Bulls raised by M.C. Quantock Livestock in Lloydminster and sold to North West Cattle Co. Ltd. in Dawson Creek B.C. over the years at the annual January Quantcock bull sale, sired 1,396 calves that were auctioned in 59 minutes during a live video auction in Dawson Creek on Sept 22. that Quantock helped to promote. FILE PHOTO
A loud bullroar of approval was heard at M.C. Quantock Livestock in Lloydminster following the lightning-quick sale of 1,396 calves sired by their hybrid bulls.
“That is almost a record time,” said Mac Creech, who owns Quantock and helped to promote the sale.
The calves sold in just 59 minutes at a live online video auction by North West Cattle Company Ltd. in Dawson Creek B.C. on Sept. 22 .
The sale was hyped by Quantock on their website as they like to help customers that are volume buyers of bulls at their annual January sale in Lloydminster.
Creech said North West Cattle bought 17 Quantock bulls this year and has been buying a similar number for several years to yield the 1,396 calves.
Creech sent an email to their database of more than 900 cattlemen in advance of the sale to help market the calves.

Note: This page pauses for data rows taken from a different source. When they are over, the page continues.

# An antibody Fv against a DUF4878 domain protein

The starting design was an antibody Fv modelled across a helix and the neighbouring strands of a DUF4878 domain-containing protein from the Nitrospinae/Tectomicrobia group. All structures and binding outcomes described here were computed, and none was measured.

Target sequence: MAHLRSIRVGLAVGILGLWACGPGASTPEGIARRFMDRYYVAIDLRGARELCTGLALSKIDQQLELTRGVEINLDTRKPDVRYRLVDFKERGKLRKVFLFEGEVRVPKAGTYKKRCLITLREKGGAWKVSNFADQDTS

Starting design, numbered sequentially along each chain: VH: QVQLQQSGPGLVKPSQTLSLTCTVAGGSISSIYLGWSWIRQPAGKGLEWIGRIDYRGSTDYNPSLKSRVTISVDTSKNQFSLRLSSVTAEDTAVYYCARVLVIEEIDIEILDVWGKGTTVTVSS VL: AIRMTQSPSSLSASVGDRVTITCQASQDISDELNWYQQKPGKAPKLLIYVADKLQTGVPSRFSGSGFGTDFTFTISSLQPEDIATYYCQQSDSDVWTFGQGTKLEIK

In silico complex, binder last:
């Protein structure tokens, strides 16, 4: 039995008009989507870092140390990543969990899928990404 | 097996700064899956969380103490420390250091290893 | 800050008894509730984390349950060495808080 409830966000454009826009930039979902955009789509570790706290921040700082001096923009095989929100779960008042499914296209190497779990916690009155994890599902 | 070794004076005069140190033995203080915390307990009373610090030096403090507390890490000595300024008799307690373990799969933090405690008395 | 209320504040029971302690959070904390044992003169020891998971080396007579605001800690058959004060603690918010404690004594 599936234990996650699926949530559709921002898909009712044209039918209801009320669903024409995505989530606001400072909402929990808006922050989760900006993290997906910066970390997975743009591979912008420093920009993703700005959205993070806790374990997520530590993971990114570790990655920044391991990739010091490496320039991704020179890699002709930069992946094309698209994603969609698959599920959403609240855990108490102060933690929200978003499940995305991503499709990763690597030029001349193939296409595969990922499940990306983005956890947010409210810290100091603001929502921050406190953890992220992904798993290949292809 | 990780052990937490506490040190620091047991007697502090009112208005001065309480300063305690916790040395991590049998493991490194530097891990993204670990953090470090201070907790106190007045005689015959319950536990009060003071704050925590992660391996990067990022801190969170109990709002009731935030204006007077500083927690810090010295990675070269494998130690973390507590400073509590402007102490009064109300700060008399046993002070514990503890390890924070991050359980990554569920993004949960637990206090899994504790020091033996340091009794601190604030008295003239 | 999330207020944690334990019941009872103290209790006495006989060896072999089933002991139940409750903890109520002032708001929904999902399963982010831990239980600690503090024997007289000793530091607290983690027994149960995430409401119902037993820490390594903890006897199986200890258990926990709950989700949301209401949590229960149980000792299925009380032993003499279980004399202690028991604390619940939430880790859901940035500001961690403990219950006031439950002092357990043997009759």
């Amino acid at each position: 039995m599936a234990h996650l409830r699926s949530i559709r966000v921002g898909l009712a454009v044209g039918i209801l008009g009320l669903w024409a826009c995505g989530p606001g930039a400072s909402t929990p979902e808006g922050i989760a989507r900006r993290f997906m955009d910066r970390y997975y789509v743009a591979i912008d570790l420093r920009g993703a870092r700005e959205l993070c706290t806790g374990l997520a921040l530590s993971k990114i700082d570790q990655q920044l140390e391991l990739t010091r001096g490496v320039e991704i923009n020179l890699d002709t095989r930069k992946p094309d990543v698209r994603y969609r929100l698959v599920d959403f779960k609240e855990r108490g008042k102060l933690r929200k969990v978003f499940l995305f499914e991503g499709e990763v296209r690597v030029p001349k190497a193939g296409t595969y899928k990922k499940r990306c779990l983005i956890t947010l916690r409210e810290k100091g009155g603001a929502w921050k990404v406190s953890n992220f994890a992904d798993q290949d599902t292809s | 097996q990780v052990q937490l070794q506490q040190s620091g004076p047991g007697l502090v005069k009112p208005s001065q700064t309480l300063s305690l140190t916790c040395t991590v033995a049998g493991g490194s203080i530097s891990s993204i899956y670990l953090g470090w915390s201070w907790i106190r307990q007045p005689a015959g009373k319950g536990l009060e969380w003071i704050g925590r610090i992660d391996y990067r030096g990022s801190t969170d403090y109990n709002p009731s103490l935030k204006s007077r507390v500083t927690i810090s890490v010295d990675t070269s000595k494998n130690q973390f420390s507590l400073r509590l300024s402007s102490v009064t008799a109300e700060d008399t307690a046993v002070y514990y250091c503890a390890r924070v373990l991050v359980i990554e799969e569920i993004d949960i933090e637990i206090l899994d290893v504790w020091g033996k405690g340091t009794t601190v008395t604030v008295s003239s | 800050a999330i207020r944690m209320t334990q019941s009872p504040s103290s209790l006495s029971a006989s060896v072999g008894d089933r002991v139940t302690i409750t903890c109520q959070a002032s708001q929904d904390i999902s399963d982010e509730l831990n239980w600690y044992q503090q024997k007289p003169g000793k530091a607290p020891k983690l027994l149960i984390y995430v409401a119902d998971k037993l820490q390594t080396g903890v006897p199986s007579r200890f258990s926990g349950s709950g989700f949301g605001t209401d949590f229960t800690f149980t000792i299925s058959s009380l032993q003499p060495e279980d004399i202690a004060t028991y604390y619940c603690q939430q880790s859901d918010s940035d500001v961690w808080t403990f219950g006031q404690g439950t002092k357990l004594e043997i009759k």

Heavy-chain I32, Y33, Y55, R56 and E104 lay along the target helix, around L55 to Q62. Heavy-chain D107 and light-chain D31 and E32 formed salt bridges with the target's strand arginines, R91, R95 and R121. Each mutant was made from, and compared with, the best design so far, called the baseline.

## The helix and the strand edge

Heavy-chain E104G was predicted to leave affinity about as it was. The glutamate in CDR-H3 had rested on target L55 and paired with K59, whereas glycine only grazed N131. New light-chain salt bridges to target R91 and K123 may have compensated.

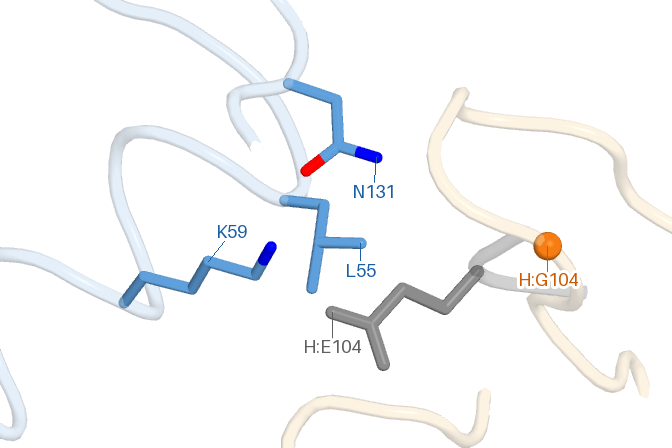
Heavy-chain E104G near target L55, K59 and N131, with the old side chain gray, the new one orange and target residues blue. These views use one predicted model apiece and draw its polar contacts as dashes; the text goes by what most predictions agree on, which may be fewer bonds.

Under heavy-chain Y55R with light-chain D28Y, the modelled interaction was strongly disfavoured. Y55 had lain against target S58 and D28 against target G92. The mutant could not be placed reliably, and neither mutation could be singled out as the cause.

His records show that more than 350 people on the email list clicked through the catalogue to view the calves.
Creech said in an online posting that when it comes to marketing, there’s no such thing as too much publicity, as they are in the bull business 365 days a year.
He described his role in the auction as just providing moral support for a good customer.
“It just lets the cattle industry know those calves are selling,” he said.
The North West Cattle auction was held at the Vold, Jones & Vold (VJV) Auction Mart using the show alley format, with the calves sold in uniform lots of 100 or 110.
More of the buyers were by-order buyers, including one unnamed feed company in southern Alberta that bought 900 of the available calves.
Most of these cattle were bought by Alberta and B.C. feedlot operators.
Feedlots are where cattle are fed to grow to weights of up to 1,400 lbs before they are transported to a slaughterhouse for meat production.
Most of the calves at the VJV Auction were bought remotely, which is not usual for sellers and buyers in the digital world.
“Large numbers of cattle are now traded by video auction, so the cattle are described and weighed, so they know the conditions,” said Creech.
Creech partly attributes the success of these sales to the reputation of the calves sired by his bulls.
“They know those North West Cattle calves are going to perform in their feedlot for them,” he said.
It was win-win auction especially for North West Cattle that got good prices.
“They were very pleased with the prices; prices were up over last year,” said Creech.
“It’s stronger than it was a year ago and Northwest was very satisfied with their auction; the overall mood was one of lots of optimism; the industry is pretty solid.”
Quantock’s next big event is what they call their Super Sister heifer sale at the North Central Livestock stockyard in Vermilion on Dec. 12.
In the meantime, the beat goes on at Quantock in the lead-up to their next annual bull sale on Jan. 27 2018 at the Lloydminster Exhibition Grounds.
“We’re starting to gather cattle here pretty soon and gather feed for winter and all throughout October we will wean and process cattle,” said Creech.
“The bulls are on grass for the bull sale in January and they’ll start to come home and get positioned and put on feed for the bull sale—there is always something.”